In January 1779, the Continental Congress appointed him as a brigadier general in the Continental Army, and he took the command of the 2nd Maryland Brigade. He fought stubbornly at the Battle of Camden in South Carolina in 1780. At one time after a bayonet charge, his force secured fifty prisoners, but the British under Lord Cornwallis rallied, and the Marylanders gave way. Gist escaped, and, a year later, he was present at the surrender of Cornwallis at Yorktown. (Gist appears (back row, right side) in John Trumbull's painting Surrender of Lord Cornwallis which hangs in the rotunda of the United States Capitol in Washington, D.C.)

He joined the southern army under Nathanael Greene, and he was given the command of the light corps again when the army was remodeled in 1782. On August 26, 1782, he rallied the broken forces of the Americans under John Laurens after they had been scattered in an ambush set by a British foraging party.

==After the war==
After the war, Gist relocated to a plantation near Charleston, South Carolina. He was admitted as an original member of The Society of the Cincinnati of Maryland and was elected as the first vice president of the Maryland Society on November 22, 1783. He later transferred his membership to the South Carolina Society. Gist also served as the grand master of Freemasons in South Carolina.

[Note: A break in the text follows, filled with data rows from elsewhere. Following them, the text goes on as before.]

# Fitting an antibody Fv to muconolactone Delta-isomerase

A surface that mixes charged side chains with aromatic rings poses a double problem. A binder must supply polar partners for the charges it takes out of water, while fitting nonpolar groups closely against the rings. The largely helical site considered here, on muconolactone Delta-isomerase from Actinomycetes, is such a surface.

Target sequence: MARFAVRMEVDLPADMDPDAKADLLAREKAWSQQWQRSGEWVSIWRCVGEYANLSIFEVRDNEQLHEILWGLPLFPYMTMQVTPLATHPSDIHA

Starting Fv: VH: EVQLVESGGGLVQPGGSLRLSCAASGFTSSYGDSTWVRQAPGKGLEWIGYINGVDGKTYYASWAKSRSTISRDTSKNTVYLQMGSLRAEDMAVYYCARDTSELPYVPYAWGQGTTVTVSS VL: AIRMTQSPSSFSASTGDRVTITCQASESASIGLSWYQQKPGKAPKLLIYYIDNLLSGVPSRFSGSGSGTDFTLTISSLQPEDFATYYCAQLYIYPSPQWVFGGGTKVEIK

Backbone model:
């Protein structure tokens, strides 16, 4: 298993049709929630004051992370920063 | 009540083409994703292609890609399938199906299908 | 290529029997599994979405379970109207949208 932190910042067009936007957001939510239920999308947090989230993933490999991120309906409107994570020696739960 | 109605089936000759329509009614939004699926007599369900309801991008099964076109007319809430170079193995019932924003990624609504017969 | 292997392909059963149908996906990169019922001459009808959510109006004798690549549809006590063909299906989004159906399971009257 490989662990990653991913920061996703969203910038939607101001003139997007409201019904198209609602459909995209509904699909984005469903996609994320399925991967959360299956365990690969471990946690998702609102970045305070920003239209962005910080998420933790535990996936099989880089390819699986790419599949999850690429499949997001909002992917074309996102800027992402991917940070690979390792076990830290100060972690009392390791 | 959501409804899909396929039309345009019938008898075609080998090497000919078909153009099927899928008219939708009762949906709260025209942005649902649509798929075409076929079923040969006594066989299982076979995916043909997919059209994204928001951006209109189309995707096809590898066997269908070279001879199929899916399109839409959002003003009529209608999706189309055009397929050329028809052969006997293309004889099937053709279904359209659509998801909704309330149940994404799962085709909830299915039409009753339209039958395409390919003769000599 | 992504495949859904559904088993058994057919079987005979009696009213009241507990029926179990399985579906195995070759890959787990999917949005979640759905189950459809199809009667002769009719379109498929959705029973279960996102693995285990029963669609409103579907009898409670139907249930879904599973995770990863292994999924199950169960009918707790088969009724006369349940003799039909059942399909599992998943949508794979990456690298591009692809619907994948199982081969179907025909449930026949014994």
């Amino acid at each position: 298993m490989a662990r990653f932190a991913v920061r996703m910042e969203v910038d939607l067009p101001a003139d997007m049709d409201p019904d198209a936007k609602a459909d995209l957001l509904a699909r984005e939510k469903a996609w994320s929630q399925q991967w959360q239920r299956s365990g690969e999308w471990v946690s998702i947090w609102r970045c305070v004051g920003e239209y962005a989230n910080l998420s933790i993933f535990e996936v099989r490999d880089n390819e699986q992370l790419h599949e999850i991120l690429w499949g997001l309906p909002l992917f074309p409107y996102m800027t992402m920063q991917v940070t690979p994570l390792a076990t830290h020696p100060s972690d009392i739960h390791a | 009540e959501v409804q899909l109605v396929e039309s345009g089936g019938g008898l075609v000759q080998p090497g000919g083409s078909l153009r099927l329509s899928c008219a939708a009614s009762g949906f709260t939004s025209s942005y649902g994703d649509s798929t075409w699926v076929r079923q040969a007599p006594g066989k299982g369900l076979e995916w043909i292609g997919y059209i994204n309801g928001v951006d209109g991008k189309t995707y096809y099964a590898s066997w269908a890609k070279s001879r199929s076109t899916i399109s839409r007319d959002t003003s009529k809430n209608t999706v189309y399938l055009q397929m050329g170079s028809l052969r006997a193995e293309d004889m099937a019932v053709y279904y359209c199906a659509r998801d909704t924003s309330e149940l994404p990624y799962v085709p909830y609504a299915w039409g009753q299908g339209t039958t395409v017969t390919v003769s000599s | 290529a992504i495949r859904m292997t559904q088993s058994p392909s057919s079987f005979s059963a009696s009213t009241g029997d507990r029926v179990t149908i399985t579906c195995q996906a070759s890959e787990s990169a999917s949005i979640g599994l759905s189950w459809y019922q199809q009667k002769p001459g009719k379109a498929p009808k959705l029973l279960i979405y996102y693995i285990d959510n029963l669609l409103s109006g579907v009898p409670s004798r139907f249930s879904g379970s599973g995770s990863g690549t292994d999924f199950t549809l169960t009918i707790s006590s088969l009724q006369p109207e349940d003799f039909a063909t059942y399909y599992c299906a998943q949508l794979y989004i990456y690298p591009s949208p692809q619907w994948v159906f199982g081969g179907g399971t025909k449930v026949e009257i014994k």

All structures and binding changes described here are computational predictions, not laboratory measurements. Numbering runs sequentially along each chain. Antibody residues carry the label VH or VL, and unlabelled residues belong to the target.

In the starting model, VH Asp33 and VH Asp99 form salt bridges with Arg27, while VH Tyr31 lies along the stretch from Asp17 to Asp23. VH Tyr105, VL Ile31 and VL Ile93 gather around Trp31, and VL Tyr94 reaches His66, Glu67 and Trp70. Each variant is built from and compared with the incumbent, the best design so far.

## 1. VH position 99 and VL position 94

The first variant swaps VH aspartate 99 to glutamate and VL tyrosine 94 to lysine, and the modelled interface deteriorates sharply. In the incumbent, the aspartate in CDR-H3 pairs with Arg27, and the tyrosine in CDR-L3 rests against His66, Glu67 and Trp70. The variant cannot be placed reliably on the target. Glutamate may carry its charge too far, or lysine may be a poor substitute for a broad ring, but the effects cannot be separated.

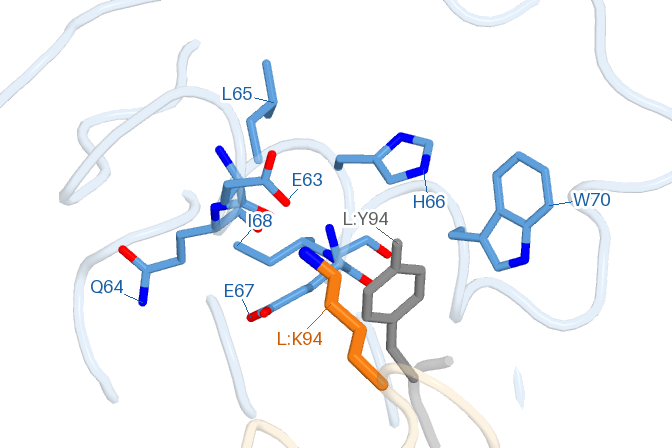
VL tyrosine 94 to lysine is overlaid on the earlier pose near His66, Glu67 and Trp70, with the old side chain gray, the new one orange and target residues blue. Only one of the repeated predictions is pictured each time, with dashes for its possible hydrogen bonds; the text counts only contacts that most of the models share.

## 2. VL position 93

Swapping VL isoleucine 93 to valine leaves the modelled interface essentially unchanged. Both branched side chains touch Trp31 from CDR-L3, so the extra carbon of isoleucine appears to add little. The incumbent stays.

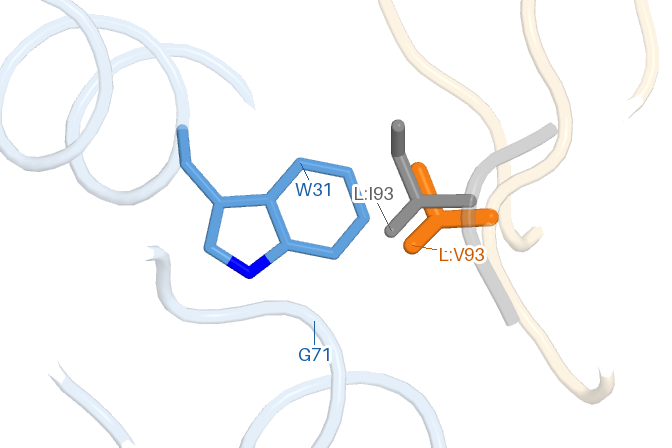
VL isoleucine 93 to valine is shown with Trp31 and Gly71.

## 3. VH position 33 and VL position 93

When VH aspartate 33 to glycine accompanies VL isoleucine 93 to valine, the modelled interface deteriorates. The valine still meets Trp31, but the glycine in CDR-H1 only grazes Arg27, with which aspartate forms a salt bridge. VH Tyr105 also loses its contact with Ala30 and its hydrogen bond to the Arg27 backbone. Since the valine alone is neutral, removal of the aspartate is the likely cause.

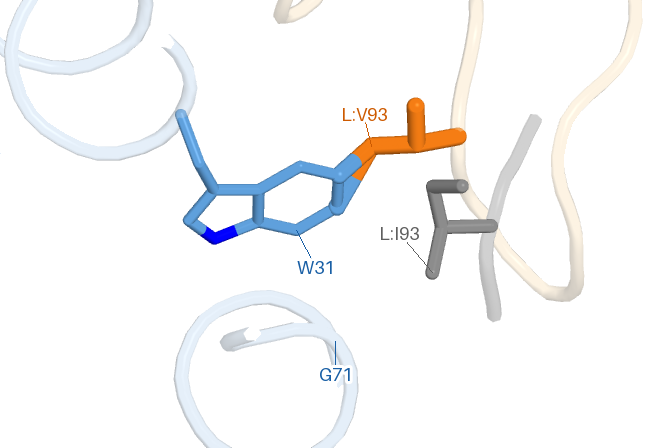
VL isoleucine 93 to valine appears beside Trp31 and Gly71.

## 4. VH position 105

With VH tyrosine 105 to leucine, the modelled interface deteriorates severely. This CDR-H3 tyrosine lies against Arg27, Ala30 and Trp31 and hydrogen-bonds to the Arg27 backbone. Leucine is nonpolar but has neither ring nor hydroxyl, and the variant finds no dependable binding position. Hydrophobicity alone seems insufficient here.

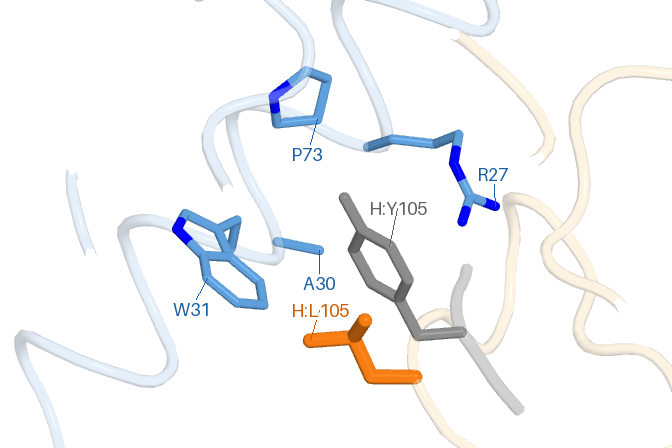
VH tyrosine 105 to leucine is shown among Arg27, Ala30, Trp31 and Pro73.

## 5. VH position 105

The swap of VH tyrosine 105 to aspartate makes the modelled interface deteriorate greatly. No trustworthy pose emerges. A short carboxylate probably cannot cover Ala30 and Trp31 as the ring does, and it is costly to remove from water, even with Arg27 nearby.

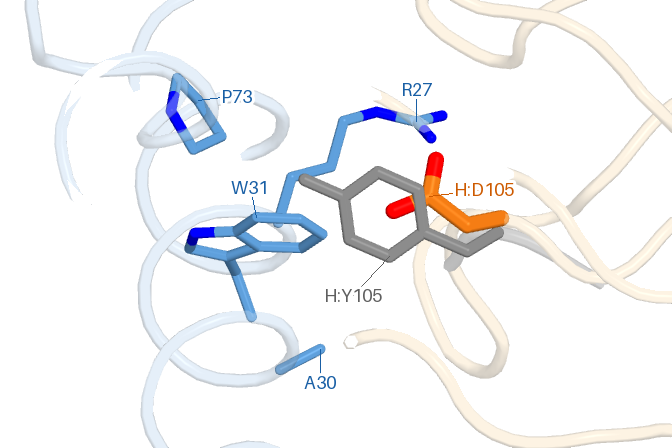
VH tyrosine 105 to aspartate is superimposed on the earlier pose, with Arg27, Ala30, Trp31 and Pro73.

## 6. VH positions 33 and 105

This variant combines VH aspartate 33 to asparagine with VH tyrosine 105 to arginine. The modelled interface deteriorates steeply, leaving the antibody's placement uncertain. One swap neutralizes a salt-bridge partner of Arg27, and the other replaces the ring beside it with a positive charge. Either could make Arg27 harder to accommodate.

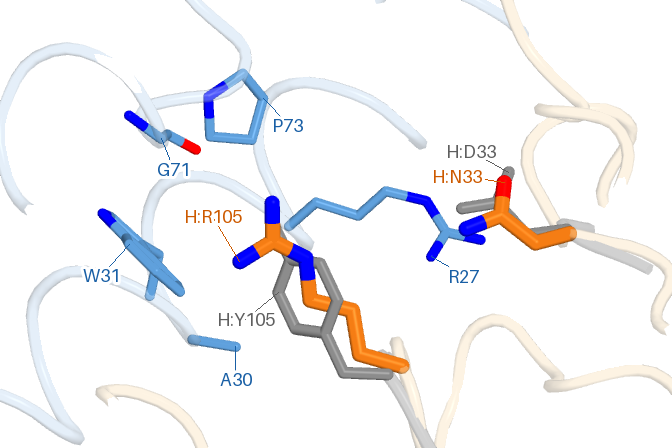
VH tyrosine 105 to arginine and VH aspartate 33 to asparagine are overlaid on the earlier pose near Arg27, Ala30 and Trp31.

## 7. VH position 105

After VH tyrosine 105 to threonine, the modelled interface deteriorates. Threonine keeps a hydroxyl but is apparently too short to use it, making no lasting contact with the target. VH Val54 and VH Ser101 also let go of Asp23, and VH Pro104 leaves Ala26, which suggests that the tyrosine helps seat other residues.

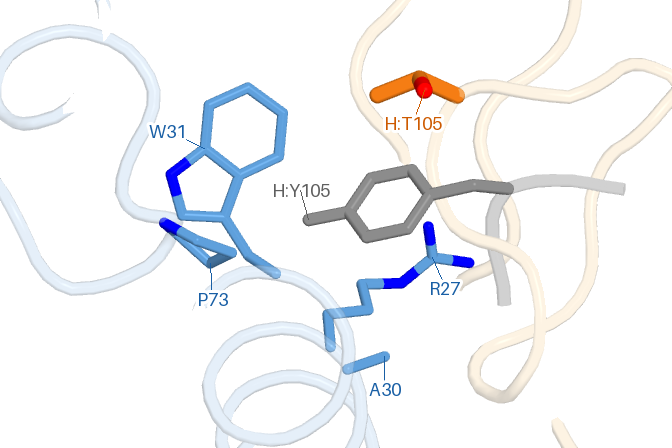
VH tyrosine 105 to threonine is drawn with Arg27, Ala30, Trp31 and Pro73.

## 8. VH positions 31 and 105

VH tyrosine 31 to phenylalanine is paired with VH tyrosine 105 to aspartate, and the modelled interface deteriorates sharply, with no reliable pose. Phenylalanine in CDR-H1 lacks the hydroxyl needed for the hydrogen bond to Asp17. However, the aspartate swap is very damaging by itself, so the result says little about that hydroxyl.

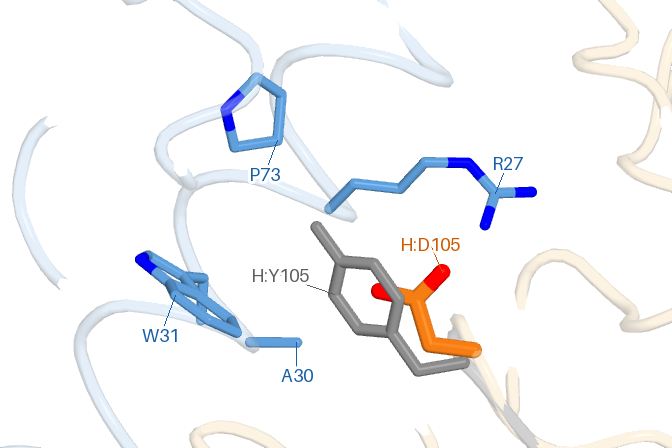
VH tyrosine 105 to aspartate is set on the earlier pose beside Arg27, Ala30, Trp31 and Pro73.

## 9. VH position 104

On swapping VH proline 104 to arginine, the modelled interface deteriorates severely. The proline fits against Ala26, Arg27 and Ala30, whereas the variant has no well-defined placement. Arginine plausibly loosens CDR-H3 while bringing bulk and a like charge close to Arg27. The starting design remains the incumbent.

He had two children that lived to adulthood, both sons, one of whom he named "Independent" and the other "States." Various sources suggest he died between August and September 1792, at the age of 49, in Charleston, but his will was written on the "First day of September" and probated the following month on October 19, 1792. He is buried in St. Michael's Churchyard next to his son, States Gist, and daughter Susannah Gist.

Mordecai Gist was distantly related to States Rights Gist, a brigadier general in the Confederate army during the American Civil War who died of wounds received while leading his brigade in a charge against U.S. fortifications at the Battle of Franklin in November 1864. States Rights Gist was the grandson of William Gist (born 1711), cousin of Mordecai Gist.

His papers are held at the Maryland Historical Society.